Recent writing by Sam Harris, the author of ‘The End of Faith’ and ‘Letter to a Christian Nation’, unusually for work which is critical of theism, does acknowledge and even praise what might be referred to as spiritual practices. He recognises that many individuals within all cultures have experience of forms of consciousness which are so distinct from normal waking awareness that they seem to require special attention (as distinct from unusual states of consciousness which are less worthy; drunkenness, coma, drug-induced hallucinatory states for example). Meditation particularly is given considerable airtime as a practice which, even if divorced completely from any supernatural connections, can still be of value. It is worthwhile considering what this value might be however, and what role such practice might serve. Without its holistic relationship to an overarching cosmology meditation can ultimately only be a self-help technique. Useful and transformative undoubtedly, but only at the level of the individual and then only within the narrow framework of individual spiritual knowledge. Meditative practice does not, for example, allow one to experience or connect to secular cosmologies provided by physics, astrophysics, evolutionary biology, etc. To the extent that it connects to rational scientifically valid knowledge at all it is to psychology and neuroscience; and as interesting and research-worthy as this may be it is a long way short of the ambitions of religious contemplatives.

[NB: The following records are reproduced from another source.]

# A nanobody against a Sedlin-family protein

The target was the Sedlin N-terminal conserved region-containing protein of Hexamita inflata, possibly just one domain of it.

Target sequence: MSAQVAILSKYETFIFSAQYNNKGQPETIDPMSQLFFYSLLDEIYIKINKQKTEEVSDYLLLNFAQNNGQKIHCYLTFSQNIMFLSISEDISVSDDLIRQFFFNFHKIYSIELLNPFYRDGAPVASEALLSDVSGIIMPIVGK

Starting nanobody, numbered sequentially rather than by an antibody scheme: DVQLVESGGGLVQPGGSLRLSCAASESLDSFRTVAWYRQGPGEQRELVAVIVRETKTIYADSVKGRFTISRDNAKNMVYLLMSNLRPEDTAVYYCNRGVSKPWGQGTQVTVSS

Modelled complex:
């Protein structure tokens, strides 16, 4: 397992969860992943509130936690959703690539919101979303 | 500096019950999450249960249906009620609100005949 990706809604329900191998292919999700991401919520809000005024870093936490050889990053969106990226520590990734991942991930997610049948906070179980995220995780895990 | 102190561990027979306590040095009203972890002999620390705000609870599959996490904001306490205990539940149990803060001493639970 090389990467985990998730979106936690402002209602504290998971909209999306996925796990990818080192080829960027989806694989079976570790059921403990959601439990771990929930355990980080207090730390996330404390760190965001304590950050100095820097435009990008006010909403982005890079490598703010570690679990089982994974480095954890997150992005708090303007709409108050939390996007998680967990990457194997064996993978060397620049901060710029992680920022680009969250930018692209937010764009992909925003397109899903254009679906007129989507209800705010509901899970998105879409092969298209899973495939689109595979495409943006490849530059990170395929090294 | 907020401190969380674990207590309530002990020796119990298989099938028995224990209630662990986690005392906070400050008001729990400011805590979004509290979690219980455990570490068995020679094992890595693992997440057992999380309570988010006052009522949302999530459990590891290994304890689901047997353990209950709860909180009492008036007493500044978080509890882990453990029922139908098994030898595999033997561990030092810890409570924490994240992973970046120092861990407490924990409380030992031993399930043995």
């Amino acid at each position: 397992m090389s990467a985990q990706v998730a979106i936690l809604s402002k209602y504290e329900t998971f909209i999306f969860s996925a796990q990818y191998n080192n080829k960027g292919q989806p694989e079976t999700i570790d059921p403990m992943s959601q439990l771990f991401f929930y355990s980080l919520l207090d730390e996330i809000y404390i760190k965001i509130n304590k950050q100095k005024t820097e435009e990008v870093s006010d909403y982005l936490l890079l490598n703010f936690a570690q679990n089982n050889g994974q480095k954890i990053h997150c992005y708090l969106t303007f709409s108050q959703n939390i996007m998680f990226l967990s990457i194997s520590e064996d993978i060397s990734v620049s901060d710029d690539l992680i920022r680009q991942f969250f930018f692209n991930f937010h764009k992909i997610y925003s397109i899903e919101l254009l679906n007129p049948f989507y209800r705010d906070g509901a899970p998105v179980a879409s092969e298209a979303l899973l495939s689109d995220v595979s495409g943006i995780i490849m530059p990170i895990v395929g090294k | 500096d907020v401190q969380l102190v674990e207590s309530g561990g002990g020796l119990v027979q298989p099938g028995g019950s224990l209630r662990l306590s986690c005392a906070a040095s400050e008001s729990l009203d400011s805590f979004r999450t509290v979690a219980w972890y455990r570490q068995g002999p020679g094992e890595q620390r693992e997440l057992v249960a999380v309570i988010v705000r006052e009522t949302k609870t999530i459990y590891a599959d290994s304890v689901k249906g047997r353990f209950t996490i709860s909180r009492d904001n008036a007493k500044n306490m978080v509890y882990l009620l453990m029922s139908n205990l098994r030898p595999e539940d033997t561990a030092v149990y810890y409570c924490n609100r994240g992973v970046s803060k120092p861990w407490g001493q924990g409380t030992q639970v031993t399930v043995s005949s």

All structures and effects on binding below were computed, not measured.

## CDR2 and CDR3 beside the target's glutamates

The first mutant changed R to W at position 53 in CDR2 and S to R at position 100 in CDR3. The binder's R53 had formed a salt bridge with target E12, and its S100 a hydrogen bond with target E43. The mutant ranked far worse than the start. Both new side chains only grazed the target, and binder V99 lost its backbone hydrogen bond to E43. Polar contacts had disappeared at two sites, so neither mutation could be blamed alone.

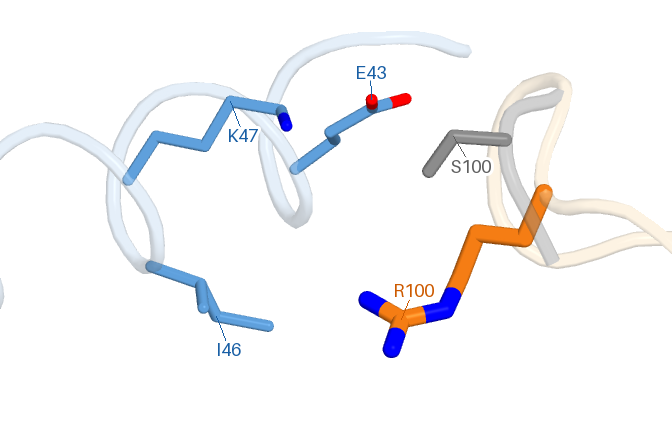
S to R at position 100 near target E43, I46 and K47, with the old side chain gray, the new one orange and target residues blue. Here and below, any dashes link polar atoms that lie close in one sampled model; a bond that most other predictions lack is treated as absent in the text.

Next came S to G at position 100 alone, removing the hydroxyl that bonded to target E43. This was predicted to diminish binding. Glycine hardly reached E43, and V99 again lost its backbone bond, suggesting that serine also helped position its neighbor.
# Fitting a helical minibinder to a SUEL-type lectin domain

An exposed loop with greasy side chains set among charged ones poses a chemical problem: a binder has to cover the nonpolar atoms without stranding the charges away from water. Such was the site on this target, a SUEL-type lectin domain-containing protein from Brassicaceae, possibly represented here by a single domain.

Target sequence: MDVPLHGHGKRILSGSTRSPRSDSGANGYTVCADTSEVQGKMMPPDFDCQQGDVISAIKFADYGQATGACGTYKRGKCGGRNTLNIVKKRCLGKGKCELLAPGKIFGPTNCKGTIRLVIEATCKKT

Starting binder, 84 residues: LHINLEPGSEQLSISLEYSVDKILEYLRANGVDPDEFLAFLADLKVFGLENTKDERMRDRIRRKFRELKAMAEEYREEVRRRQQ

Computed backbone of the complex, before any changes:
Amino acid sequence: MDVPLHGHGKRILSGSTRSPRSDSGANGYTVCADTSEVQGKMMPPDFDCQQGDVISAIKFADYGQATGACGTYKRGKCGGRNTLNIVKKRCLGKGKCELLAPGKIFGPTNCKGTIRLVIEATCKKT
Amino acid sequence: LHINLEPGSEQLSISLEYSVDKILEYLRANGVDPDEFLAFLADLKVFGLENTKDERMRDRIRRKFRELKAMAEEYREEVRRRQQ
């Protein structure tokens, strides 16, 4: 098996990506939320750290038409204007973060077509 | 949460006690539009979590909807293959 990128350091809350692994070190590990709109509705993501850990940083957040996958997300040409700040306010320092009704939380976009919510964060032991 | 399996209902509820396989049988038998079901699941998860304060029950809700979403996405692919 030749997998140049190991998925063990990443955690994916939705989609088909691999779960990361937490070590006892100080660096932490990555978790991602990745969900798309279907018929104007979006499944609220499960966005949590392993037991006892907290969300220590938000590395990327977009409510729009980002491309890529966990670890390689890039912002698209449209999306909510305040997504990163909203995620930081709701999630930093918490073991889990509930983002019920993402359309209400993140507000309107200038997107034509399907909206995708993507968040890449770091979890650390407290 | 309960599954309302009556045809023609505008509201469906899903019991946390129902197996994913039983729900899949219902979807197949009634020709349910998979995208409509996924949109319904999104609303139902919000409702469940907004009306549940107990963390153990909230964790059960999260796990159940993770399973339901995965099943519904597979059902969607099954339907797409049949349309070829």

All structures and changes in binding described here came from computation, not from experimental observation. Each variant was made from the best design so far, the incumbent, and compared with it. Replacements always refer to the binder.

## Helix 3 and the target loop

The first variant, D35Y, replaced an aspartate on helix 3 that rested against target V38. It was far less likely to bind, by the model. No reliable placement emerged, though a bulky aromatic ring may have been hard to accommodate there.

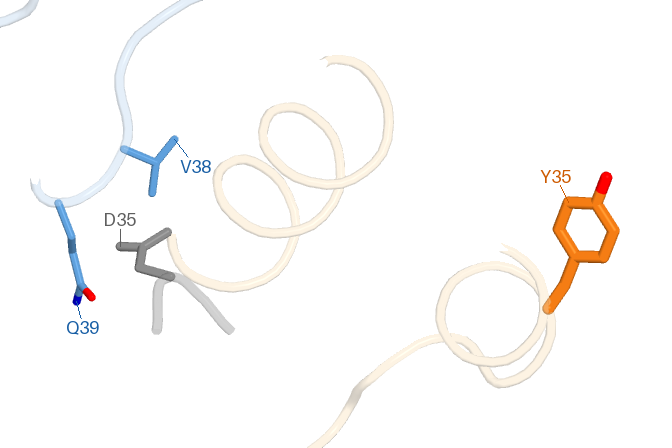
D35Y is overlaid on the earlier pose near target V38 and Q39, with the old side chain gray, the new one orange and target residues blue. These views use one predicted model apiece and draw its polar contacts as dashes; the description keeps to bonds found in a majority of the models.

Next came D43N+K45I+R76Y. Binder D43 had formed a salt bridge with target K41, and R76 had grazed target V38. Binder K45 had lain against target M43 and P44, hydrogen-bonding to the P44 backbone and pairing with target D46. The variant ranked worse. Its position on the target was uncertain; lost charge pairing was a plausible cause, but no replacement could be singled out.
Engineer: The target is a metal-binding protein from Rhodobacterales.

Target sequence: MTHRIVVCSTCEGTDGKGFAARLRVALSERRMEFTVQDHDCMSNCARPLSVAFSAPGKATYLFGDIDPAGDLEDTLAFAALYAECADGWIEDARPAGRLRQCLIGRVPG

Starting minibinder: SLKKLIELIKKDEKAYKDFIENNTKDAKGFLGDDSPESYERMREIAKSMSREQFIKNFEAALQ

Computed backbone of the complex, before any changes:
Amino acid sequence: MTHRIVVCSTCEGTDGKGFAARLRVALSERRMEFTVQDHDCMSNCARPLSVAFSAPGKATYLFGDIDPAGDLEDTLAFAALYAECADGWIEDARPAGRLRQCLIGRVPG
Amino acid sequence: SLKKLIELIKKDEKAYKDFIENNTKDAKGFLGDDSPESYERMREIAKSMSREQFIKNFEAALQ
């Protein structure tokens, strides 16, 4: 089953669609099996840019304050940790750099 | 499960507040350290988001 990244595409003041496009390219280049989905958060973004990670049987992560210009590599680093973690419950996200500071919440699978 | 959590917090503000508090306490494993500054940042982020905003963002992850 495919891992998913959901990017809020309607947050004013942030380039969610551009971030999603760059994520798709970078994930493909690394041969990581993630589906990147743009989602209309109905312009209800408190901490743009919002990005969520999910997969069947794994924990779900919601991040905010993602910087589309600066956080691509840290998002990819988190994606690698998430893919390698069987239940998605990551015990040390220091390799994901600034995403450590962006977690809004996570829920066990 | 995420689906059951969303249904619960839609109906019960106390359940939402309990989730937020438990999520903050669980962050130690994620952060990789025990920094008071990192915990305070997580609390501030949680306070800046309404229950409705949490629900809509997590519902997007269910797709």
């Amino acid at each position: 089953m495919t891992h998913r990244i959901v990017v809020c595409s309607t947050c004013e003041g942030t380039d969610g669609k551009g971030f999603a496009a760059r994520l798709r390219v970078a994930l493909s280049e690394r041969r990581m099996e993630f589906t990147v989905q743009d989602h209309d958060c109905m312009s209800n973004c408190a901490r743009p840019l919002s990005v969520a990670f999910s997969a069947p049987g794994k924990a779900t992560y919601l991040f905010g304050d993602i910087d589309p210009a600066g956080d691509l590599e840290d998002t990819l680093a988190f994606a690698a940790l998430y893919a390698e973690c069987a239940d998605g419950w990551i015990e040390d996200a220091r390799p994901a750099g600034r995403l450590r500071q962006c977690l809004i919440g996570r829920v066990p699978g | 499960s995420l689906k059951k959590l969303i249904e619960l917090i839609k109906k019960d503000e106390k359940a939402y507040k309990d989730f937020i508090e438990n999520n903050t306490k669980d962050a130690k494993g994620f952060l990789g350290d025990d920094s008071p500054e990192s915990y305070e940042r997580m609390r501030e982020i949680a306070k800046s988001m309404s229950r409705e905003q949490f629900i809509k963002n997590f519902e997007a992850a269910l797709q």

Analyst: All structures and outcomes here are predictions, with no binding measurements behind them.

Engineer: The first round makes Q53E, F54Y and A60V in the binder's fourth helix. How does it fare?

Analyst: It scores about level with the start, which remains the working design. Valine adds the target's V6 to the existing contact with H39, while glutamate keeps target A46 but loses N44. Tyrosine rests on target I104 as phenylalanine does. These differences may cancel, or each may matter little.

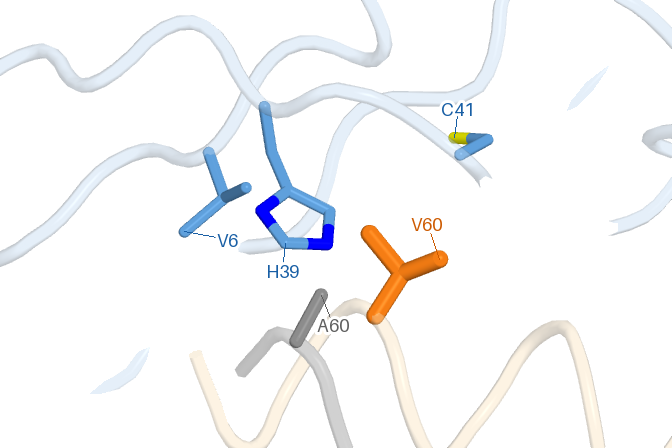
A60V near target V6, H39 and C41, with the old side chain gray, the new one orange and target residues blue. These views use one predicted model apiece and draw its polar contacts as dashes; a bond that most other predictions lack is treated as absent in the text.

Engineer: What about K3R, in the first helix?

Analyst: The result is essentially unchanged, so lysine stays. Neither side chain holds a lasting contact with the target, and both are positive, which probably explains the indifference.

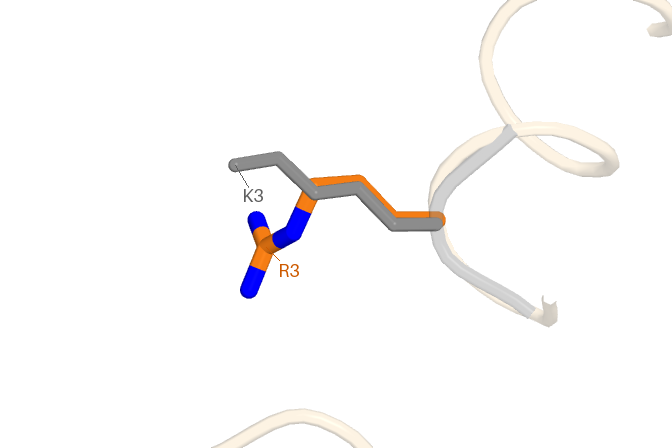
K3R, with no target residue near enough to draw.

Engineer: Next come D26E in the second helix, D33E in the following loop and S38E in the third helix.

It seems to me therefore that there are two possible courses of action which follow from this. Either we can accept the limitations imposed by a secular account of spiritual practice, that whatever intuitions and feelings may be produced by such practice it does not somehow connect one mystically to the workings of the universe. Alternatively we can construct a new interpretation of meditation experiences such that its intuitions match up to the best that rational science can offer, presumably, given the developing state of scientific endeavour, a non-dogmatic, evolving interpretation, a kind of open-source spiritual cosmology.